*THE RECORDS:*
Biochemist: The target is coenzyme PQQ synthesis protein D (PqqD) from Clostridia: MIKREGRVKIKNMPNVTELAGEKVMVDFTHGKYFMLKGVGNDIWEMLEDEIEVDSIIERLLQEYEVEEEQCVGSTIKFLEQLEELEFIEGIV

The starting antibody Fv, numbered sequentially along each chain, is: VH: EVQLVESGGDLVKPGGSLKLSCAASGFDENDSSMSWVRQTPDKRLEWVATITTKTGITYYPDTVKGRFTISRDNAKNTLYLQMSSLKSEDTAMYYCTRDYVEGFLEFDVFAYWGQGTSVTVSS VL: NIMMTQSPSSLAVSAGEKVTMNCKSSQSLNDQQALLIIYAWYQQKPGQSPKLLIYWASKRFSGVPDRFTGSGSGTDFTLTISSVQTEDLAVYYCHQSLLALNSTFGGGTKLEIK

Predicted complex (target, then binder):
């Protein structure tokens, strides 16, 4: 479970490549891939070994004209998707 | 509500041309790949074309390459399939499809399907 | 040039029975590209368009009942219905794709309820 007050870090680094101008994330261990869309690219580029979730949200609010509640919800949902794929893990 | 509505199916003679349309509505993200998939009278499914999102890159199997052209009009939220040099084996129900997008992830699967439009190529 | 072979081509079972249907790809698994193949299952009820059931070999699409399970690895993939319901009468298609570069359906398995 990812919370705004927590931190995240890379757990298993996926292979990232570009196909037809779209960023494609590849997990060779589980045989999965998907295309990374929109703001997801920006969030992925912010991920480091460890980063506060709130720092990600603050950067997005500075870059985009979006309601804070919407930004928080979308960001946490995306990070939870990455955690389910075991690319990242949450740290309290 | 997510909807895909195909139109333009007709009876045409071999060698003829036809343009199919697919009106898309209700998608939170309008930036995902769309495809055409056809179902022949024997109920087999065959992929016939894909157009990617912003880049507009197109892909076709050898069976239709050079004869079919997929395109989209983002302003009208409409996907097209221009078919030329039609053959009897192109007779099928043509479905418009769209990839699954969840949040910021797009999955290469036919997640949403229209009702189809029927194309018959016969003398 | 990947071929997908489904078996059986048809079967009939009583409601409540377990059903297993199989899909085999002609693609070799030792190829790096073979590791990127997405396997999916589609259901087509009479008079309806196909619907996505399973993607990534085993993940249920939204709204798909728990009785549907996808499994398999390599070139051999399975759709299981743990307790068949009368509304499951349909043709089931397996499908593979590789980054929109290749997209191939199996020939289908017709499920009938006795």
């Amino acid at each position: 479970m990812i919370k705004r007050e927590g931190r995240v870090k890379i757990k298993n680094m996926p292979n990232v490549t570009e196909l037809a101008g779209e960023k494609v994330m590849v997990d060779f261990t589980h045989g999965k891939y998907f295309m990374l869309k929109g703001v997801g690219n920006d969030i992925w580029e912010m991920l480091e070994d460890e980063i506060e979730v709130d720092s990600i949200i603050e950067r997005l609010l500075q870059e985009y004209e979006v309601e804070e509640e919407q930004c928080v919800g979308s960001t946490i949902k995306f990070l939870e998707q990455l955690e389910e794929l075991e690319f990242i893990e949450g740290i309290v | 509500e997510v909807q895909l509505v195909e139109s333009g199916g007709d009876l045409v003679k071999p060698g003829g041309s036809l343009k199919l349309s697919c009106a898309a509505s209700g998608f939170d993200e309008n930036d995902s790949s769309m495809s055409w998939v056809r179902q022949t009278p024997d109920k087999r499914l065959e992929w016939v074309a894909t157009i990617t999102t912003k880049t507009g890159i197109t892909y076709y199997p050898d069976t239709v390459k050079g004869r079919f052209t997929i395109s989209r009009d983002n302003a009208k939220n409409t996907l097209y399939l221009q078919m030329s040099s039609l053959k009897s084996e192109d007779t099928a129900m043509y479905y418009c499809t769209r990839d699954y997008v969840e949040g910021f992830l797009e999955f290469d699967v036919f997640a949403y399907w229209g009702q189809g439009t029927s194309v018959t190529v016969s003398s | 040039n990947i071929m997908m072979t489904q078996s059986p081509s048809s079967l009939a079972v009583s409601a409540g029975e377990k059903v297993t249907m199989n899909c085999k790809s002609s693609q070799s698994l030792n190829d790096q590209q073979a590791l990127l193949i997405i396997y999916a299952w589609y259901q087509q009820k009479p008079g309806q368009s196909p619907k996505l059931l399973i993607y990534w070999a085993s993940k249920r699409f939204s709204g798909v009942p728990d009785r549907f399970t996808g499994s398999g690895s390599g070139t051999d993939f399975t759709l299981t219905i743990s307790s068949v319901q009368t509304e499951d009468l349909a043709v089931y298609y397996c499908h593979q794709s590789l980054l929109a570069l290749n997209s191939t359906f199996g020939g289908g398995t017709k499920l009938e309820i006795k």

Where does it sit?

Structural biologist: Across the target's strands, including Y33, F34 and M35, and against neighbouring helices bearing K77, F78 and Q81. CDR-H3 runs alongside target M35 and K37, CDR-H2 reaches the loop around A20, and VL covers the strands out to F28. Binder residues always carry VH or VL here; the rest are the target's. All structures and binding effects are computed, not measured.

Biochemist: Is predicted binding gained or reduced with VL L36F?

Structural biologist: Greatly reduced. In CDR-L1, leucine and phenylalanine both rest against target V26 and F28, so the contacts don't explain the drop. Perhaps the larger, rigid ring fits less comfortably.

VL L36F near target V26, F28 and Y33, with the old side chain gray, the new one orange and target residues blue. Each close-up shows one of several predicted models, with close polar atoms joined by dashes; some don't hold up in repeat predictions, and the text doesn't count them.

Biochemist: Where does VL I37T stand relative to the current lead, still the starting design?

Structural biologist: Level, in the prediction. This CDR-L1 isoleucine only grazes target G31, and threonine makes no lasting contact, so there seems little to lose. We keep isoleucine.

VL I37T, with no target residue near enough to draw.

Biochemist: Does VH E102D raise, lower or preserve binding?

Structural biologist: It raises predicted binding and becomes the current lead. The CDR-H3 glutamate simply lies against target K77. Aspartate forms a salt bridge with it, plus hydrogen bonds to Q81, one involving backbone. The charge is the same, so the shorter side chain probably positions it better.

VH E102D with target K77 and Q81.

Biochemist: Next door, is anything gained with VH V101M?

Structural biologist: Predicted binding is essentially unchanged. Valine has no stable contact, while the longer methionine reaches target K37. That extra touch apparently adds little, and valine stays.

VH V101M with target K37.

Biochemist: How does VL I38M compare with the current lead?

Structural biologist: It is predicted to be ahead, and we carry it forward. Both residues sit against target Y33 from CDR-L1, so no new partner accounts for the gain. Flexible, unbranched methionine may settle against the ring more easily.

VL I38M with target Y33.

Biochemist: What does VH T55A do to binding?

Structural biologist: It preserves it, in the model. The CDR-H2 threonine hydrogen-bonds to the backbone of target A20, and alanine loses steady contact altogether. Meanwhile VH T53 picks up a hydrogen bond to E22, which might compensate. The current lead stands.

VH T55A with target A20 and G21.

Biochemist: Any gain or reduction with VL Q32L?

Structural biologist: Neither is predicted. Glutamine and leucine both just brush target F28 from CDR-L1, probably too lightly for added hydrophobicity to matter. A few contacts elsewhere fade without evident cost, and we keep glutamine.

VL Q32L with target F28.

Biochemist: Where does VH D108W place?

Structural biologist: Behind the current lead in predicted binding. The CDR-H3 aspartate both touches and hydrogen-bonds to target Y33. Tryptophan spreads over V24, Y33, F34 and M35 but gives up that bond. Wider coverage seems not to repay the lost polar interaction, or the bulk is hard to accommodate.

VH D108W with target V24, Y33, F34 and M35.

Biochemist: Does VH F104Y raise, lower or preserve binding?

*PROMPT:*
At the line containing "VH D108W with target V24, Y33, F34 and M35.", start transcribing exactly, and continue through the last line of the listing. Stop there and add nothing.

*SOLVED PROBLEM:*
VH D108W with target V24, Y33, F34 and M35.

Biochemist: Does VH F104Y raise, lower or preserve binding?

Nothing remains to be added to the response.